Вытянув трясущуюся руку, он тыкал пальцем в грудь человека с залысинами:
– Это он! Господа! Это он! Это он и есть!
– Этот господин и женщина прошли в комнату для совещаний. Два раза просили кофе. Провели там чуть меньше часа… Точнее, пятьдесят пять минут. Потом господин вышел. Сказал, что дама просила ее не беспокоить… И покинул гостиницу через центральный вход. Через полчаса закончился срок аренды комнаты для совещаний, и я вынужден был… Тогда-то я ее и нашел, господа. Она лежала на полу, ни крови, ничего.
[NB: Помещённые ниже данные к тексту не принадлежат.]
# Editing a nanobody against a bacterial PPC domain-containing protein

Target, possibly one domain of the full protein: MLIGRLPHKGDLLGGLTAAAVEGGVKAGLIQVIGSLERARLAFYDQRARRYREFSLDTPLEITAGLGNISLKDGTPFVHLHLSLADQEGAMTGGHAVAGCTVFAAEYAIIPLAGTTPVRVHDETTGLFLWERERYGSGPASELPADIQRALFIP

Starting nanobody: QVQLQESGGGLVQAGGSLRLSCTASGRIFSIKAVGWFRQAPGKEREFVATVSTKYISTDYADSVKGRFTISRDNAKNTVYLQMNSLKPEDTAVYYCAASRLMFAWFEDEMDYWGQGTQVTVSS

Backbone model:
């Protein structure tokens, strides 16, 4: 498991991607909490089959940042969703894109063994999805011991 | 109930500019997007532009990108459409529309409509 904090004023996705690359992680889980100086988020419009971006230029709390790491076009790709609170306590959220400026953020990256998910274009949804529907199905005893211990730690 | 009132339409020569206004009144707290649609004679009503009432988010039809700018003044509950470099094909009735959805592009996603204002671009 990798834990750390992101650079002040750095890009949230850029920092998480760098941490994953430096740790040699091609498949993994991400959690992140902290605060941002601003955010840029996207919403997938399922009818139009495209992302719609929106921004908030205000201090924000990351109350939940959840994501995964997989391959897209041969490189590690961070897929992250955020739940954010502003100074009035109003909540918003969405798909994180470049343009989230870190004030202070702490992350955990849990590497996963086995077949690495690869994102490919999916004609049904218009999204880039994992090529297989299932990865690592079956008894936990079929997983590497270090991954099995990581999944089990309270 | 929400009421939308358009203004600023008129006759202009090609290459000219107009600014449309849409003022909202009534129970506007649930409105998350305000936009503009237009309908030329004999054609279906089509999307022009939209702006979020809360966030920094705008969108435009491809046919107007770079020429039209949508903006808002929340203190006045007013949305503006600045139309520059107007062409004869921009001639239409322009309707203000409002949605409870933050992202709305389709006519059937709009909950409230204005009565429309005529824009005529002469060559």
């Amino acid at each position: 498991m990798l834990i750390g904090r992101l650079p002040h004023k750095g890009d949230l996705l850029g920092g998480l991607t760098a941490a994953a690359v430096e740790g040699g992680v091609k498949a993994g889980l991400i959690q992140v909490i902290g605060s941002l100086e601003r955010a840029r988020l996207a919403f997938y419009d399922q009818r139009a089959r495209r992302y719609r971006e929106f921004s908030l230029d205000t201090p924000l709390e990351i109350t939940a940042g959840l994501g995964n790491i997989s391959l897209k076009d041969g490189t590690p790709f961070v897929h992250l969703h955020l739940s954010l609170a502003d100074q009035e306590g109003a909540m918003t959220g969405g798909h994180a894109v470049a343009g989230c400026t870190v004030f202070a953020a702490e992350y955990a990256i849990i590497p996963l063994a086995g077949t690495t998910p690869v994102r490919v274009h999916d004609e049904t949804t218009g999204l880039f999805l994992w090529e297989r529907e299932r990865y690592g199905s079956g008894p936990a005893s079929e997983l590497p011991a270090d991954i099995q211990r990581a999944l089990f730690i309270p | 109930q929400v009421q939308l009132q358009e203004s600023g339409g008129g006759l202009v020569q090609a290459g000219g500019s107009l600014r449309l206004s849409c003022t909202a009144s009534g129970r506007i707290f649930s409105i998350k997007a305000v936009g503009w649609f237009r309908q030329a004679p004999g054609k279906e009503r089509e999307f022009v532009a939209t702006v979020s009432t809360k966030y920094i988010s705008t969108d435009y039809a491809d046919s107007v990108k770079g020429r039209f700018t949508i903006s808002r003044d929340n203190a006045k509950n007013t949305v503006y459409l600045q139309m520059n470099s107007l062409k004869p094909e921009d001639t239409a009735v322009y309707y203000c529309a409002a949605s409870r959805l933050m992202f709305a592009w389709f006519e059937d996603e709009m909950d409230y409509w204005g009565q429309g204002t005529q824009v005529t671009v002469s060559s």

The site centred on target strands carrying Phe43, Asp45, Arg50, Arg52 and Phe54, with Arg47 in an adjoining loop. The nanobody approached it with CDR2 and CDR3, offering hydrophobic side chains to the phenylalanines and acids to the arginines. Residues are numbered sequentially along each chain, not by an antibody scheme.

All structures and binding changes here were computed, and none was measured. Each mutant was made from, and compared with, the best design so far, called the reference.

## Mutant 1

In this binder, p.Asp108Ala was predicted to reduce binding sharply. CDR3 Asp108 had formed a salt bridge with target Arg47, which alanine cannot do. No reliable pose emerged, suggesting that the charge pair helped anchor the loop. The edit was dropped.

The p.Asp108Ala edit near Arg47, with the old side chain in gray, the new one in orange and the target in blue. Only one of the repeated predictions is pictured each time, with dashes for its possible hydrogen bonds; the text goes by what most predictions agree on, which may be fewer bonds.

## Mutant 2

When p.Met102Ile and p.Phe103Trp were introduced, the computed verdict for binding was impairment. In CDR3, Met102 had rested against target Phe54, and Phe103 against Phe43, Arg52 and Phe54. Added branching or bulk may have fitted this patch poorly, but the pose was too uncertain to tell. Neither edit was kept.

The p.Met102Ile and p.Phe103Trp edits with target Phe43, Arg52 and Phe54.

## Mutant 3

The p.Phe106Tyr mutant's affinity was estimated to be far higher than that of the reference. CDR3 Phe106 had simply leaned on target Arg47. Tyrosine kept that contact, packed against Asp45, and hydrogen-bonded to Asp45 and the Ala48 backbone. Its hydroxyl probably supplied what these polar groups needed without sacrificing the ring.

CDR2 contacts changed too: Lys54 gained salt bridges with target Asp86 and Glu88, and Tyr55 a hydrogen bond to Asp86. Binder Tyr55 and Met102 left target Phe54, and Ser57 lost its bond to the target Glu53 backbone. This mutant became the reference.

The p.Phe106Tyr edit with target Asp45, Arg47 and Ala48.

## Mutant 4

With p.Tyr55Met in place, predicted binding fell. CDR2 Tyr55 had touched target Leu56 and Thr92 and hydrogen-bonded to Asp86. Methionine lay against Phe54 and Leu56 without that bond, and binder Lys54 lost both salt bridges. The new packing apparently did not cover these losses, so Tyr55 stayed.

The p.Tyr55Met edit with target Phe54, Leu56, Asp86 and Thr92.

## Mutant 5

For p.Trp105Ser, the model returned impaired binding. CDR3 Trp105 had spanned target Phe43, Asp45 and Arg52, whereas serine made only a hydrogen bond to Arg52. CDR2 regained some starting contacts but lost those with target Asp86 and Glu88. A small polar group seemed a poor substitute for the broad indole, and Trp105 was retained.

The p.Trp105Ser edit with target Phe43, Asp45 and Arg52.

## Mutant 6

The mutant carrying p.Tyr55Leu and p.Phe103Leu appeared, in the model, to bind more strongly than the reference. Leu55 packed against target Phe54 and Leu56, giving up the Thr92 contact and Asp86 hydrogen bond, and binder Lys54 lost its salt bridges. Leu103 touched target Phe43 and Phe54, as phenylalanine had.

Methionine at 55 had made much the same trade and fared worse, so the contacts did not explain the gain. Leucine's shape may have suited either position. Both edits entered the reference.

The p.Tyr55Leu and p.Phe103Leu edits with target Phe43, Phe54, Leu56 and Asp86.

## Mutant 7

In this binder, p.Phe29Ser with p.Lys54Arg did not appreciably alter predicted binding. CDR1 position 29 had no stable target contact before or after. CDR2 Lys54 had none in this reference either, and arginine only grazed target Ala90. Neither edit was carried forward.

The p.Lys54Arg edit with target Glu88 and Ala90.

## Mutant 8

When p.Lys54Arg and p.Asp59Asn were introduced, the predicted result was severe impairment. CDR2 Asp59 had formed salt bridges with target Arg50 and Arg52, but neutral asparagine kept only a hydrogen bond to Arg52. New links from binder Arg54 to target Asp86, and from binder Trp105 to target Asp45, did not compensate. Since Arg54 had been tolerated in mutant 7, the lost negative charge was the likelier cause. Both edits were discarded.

Я думал, она упала в обморок от духоты… Да, окно было закрыто, кондиционер выключен, а в камине, господа, полно было пепла, и дым пропитал всю обивку, мебель, портьеры, все… Я осмотрел ее и понял, что она мертва, больше того – она окоченела, как камень… Я сразу же вызвал врачей и полицию.
– Кто и когда заказал комнату? – спросил черноволосый смуглый человек с таким жестким и властным лицом, что допрашиваемый сразу признал его главным.
– По телефону… – Портье торопливо раскрыл файл на карманном компьютере. – Сейчас скажу точно… Вот, заказ поступил в восемь часов восемнадцать минут, комнату заказали на восемь сорок пять… Обычно мы не принимаем заказы «сейчас на сейчас», но эта комната самая дорогая. С камином и антикварной мебелью. Сегодня утром на нее не было других заказов…
– Заказ оплачен?
– Да… Его оплатил в ту же минуту сам заказчик – господин Алистан Каменный Берег. Номер счета…
– Спасибо.
Портье допрашивали в гостиничном номере на шестом этаже. Окна выходили на бульвар Равелина, по стеклам потоками лилась вода: дождь наконец-то хлынул в полную силу. Высокий человек с залысинами на лбу не принимал участия в допросе – он сидел на подоконнике у приоткрытого окна, смотрел на улицу, вглядываясь в бегущие струи. Когда упомянули его имя – чуть повернул голову.
Следователь прокуратуры, светловолосый жилистый очкарик, еле добился от «Коршуна» разрешения присутствовать на допросе. Портье видел, как они схлестнулись со смуглым магом – не разобрать было ни слова, одно шипение. Следователь держал развернутое удостоверение, как щит, но обороняться не собирался – наседал и наседал на смуглого, и тот, оскалившись напоследок, пригрозил: «Мы сличим потом наши протоколы!»